## Task brief
Whenever a line below holds the word "Every", count it once; report the total and nothing else.

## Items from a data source
╭──
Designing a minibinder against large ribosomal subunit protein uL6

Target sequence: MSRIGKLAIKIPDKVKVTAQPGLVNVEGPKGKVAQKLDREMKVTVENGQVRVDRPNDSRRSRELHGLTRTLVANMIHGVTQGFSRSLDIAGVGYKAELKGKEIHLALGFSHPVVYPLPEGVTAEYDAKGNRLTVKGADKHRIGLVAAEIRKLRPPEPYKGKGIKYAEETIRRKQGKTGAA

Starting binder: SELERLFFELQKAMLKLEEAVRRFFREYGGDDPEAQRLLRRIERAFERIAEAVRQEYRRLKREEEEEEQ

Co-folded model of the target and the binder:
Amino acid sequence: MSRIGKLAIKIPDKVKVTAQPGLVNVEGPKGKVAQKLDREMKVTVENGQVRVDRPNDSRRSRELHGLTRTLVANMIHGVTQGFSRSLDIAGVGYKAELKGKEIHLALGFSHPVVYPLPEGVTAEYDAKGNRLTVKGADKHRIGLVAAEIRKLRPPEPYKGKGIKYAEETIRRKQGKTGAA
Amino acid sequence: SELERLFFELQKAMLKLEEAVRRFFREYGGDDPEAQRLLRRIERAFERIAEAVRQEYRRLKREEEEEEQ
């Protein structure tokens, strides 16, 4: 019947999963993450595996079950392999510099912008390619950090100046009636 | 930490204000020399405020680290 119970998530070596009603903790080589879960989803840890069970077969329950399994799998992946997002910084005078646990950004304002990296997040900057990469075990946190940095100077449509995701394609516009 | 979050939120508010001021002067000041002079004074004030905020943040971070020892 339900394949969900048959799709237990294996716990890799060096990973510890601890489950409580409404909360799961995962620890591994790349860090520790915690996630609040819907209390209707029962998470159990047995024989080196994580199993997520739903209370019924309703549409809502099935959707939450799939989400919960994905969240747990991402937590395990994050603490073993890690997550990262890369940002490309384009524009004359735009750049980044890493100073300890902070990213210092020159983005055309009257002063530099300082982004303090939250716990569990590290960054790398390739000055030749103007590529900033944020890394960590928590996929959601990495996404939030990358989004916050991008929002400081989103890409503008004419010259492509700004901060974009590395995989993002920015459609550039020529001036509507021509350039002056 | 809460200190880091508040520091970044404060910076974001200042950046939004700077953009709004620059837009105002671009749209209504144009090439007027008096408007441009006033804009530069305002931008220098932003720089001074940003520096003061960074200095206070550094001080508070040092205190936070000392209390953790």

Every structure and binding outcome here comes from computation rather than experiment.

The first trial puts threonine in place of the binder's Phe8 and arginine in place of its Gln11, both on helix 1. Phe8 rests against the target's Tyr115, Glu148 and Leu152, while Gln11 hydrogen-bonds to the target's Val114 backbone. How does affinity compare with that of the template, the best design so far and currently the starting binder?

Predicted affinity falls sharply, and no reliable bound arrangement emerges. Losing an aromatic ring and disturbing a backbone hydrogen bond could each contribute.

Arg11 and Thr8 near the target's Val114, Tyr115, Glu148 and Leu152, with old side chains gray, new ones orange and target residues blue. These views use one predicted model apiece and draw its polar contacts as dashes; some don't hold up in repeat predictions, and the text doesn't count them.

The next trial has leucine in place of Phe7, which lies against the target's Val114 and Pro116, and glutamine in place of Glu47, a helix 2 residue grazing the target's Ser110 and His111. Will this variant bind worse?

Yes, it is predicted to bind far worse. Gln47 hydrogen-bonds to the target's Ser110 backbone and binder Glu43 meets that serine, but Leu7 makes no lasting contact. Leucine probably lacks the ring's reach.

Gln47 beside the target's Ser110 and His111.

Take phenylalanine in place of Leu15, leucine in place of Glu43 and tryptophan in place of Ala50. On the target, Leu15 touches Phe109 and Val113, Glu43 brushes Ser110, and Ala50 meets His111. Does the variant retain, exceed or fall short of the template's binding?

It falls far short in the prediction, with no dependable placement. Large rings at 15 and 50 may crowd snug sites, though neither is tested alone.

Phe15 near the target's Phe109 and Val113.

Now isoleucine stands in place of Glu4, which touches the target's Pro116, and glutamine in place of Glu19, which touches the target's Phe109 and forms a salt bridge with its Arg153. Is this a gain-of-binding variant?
╰──
╭──
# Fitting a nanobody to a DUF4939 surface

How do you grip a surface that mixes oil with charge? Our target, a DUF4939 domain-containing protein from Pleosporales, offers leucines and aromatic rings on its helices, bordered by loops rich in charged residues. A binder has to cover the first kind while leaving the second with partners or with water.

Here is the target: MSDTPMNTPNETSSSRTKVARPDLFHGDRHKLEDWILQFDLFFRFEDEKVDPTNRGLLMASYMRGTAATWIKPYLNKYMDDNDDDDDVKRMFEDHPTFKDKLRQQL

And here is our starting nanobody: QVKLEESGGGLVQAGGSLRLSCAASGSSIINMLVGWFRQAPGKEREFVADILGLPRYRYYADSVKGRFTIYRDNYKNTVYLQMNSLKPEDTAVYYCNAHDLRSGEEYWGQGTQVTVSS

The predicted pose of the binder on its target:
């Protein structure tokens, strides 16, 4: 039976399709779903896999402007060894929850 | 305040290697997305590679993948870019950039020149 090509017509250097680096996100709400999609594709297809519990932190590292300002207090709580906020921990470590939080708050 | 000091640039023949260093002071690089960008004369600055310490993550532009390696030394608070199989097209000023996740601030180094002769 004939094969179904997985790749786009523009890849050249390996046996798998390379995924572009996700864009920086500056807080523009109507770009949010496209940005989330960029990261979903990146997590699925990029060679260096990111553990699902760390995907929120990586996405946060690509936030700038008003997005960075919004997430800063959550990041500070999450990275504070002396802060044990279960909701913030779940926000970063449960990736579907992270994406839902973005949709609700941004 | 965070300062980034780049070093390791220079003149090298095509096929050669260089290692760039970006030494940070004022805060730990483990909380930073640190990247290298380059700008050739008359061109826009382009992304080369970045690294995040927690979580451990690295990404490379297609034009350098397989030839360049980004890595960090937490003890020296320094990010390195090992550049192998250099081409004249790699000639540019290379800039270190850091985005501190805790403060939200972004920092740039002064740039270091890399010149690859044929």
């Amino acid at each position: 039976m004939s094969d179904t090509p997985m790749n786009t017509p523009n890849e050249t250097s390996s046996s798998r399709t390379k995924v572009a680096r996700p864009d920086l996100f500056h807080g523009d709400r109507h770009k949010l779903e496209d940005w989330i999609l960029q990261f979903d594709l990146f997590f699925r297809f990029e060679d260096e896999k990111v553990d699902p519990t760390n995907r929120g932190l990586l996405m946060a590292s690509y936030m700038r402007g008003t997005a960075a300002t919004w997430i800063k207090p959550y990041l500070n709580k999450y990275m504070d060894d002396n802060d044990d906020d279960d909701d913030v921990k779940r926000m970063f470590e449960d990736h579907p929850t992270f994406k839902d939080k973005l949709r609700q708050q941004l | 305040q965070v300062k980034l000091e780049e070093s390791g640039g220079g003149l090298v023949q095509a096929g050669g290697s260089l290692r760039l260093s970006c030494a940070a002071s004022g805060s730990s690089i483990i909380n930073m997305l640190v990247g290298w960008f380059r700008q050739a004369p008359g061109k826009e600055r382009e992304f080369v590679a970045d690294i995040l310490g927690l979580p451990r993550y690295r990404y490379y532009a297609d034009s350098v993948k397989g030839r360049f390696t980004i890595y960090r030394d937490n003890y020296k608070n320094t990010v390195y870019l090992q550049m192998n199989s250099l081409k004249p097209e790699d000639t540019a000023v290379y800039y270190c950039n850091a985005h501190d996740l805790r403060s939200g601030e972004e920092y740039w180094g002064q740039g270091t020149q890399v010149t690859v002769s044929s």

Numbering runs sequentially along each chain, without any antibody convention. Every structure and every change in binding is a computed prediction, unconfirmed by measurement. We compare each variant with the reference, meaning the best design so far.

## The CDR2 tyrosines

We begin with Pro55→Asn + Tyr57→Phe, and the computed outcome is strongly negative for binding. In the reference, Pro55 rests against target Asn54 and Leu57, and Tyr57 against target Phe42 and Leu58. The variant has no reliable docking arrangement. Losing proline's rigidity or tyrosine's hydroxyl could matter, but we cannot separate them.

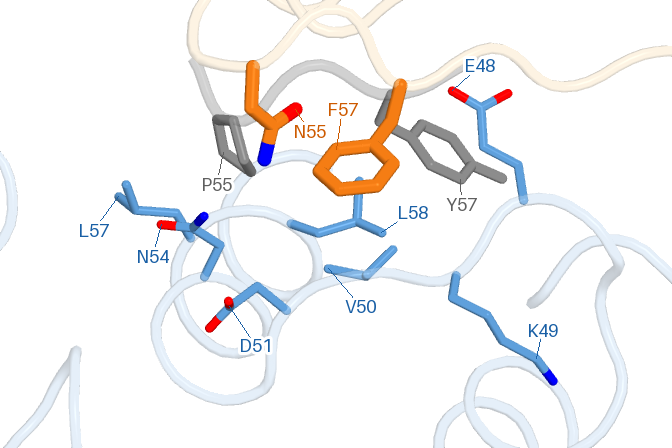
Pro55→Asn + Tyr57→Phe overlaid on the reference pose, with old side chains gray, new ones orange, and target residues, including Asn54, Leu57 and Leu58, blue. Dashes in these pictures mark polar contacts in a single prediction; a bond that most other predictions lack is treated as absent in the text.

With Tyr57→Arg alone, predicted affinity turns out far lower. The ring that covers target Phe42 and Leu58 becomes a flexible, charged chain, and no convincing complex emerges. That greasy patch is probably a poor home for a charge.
╰──
## Output of the exercise
2